前回の「『週1ひとり鍋』で免疫をアップさせる!」で鍋が優れた料理であることはお分かりいただけたと思います。

 では、なぜ、鍋の中でも「ひとり鍋」に注目するのか。その理由を紹介します。

(1)鍋に求めるのは「団らん」よりも「自分の健康」

 単身者の増加や時間がない現代のライフスタイルで、家庭料理を食べる機会は減り、食事には時間やお金をかけられないのが現実です。一方で、社会のストレスや環境の変化、溜まっていく疲れ、将来の不安――― 漠然とした 健康ニーズは高まっています。

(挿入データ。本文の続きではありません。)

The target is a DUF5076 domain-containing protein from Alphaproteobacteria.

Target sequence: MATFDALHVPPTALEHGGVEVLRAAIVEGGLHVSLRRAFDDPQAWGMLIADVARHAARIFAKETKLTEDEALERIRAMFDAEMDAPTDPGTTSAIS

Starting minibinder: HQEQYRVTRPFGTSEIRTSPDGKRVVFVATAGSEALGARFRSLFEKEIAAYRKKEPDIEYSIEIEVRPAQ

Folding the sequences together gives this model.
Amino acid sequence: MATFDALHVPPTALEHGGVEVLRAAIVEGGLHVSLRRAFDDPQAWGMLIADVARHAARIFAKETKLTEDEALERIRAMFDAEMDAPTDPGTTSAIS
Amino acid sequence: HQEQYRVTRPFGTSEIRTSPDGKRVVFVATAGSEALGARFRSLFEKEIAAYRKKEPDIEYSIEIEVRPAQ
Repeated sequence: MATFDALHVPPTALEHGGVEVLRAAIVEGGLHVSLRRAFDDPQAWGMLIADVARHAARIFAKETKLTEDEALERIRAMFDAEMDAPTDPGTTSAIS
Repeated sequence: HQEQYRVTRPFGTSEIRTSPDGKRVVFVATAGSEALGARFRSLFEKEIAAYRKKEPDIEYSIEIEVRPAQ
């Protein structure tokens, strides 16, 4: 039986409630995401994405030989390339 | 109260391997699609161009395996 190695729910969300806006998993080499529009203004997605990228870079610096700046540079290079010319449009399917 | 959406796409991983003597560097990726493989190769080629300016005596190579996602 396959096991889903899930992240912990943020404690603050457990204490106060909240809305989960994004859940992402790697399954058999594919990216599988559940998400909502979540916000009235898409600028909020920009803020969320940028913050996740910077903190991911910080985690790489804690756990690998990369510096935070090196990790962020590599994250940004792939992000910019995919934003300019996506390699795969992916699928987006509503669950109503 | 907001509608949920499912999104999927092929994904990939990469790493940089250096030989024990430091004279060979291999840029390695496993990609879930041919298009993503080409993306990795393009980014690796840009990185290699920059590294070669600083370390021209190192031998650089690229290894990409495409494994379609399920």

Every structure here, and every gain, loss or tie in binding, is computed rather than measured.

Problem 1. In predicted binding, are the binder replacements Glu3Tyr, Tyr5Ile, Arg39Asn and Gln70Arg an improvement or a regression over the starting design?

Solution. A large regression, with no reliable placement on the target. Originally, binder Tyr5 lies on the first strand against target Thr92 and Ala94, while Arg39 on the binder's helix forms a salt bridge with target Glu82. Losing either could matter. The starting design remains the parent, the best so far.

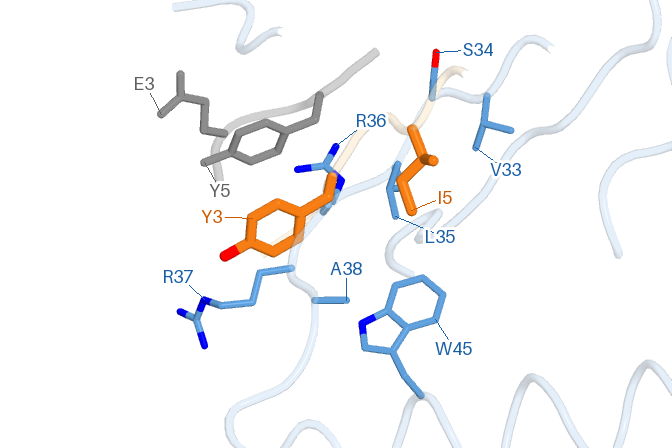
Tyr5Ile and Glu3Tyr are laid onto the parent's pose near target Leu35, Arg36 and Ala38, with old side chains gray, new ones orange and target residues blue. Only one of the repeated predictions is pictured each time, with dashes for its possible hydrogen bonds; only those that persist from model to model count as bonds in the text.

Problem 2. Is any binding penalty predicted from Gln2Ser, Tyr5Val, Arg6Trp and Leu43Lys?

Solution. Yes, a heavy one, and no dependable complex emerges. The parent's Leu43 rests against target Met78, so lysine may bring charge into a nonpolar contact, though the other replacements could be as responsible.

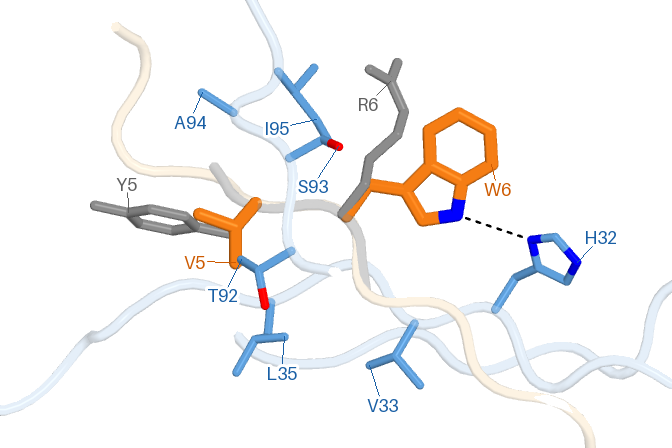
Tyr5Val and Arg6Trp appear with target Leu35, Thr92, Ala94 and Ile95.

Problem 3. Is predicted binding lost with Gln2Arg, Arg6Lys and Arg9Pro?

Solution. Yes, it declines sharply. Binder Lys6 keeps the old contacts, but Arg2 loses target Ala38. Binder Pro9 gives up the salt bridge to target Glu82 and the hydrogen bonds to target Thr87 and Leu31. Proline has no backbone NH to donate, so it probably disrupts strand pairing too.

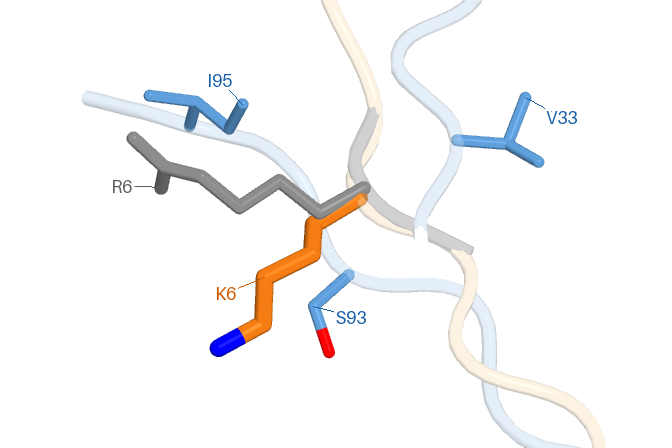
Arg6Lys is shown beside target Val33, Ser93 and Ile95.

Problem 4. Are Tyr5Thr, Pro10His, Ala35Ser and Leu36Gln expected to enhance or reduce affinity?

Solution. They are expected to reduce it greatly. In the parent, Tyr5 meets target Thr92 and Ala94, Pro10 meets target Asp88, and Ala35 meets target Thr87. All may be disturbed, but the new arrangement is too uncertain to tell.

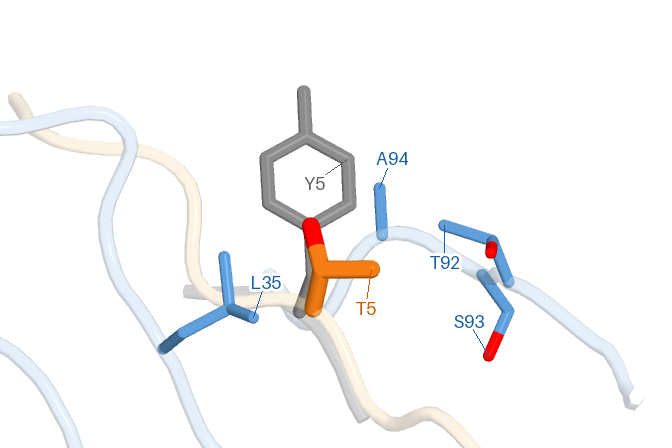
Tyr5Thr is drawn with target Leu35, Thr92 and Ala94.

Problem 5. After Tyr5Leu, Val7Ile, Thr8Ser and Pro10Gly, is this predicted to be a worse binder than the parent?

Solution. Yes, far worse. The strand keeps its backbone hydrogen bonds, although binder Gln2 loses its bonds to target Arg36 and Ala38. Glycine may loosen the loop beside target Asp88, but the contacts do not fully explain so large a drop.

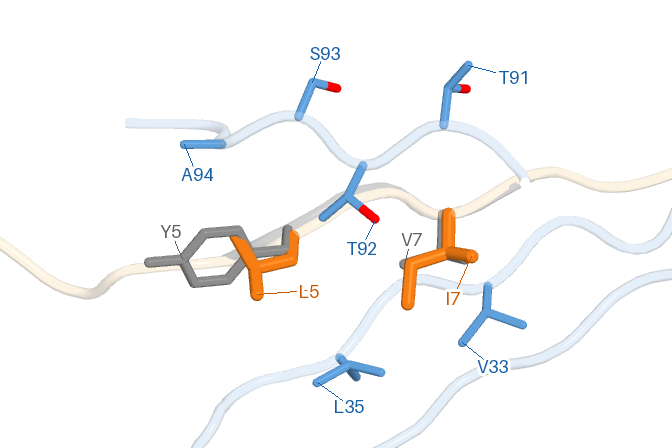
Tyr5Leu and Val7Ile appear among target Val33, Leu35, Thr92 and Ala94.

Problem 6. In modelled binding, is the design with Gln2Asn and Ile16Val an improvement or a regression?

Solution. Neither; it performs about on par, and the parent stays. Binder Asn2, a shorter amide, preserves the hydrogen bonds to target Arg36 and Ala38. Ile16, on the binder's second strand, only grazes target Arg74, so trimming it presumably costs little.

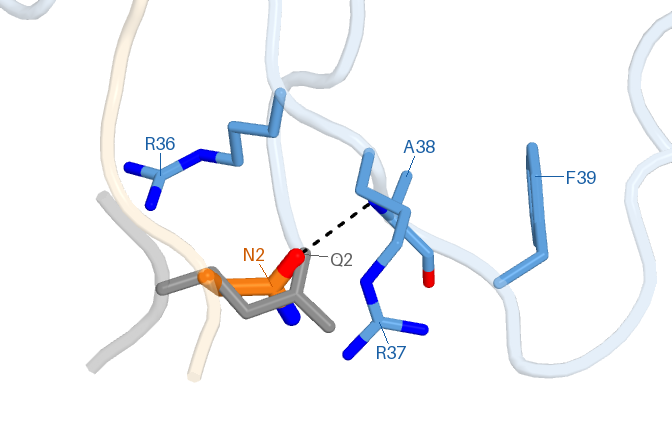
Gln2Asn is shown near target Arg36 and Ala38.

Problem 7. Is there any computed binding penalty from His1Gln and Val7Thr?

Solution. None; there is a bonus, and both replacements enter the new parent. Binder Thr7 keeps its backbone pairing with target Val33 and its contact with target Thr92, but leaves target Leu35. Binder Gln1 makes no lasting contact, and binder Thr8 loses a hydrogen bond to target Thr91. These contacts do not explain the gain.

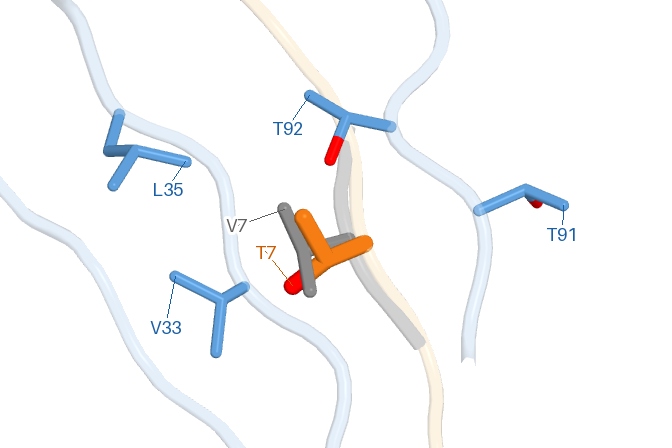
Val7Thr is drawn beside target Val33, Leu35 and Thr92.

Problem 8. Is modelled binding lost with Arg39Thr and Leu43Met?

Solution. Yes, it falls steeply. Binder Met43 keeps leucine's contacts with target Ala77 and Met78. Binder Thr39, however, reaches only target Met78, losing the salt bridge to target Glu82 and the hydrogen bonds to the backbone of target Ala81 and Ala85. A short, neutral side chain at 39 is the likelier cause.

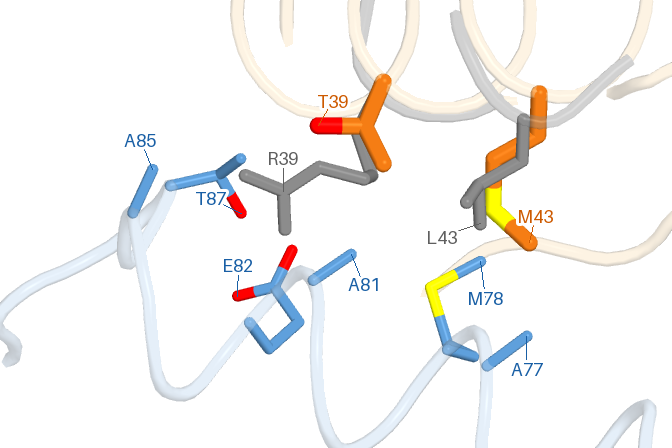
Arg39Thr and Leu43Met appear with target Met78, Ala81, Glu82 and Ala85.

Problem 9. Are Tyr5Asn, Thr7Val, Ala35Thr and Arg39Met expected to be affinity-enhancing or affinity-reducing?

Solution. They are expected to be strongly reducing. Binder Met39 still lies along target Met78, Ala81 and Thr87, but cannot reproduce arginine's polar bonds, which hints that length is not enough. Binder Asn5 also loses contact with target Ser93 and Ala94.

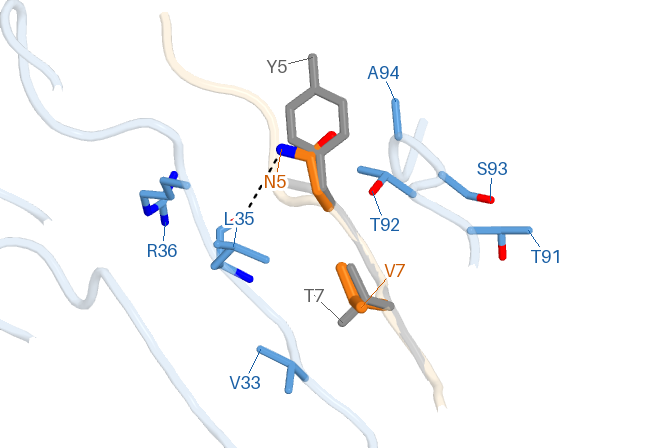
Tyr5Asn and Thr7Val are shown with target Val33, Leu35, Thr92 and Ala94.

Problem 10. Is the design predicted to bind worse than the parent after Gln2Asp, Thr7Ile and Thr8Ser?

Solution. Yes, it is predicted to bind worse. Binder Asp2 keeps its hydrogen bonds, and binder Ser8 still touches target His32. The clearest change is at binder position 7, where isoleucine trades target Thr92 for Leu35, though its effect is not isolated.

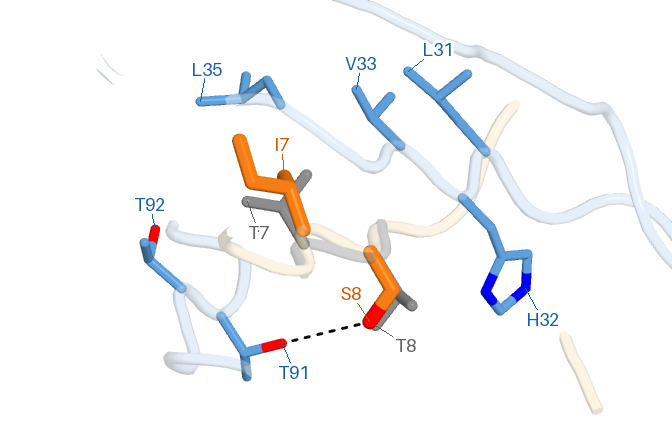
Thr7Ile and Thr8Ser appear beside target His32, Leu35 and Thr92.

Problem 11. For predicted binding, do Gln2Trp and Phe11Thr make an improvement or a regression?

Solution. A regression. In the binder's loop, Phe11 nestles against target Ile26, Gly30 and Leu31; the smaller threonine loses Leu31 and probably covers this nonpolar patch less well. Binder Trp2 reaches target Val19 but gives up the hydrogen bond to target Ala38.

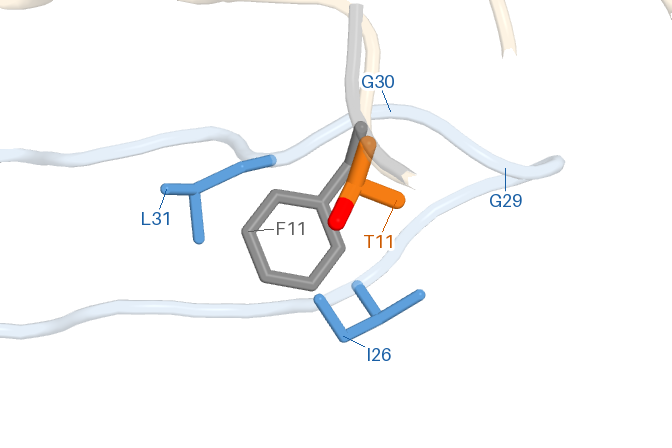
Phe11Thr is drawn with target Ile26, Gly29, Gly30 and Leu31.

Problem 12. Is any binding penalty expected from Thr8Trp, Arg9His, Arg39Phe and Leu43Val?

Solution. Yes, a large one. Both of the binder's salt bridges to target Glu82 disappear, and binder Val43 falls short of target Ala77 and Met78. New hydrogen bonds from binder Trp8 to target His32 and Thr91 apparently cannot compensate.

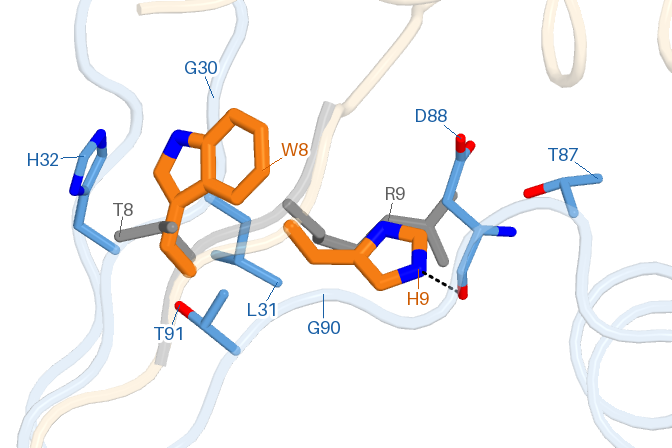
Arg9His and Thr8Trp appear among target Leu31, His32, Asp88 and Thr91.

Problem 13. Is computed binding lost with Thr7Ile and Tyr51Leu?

 こんな日常だから、どうせ家で食べるなら健康的なもの、せめて野菜を食べたい。単身だからこそ自分の健康を守るのは自分しかいないという危機感もあるのでしょう。

「体を温めて」「野菜食べて」健康になりたい。そんなとき、家族がそろわなくても、ひとりで好きなときに食べられるから楽。そんな時代の空気に寄り添っているのが「ひとり鍋」です。

〈データ〉「ひとり鍋」が生活に溶け込む背景―1人サイズの鍋つゆの商品開発が活発化

「ひとり鍋」がより食べやすく、生活に溶け込んでいく背景には、1人サイズの鍋つゆ市場の広がりがあります。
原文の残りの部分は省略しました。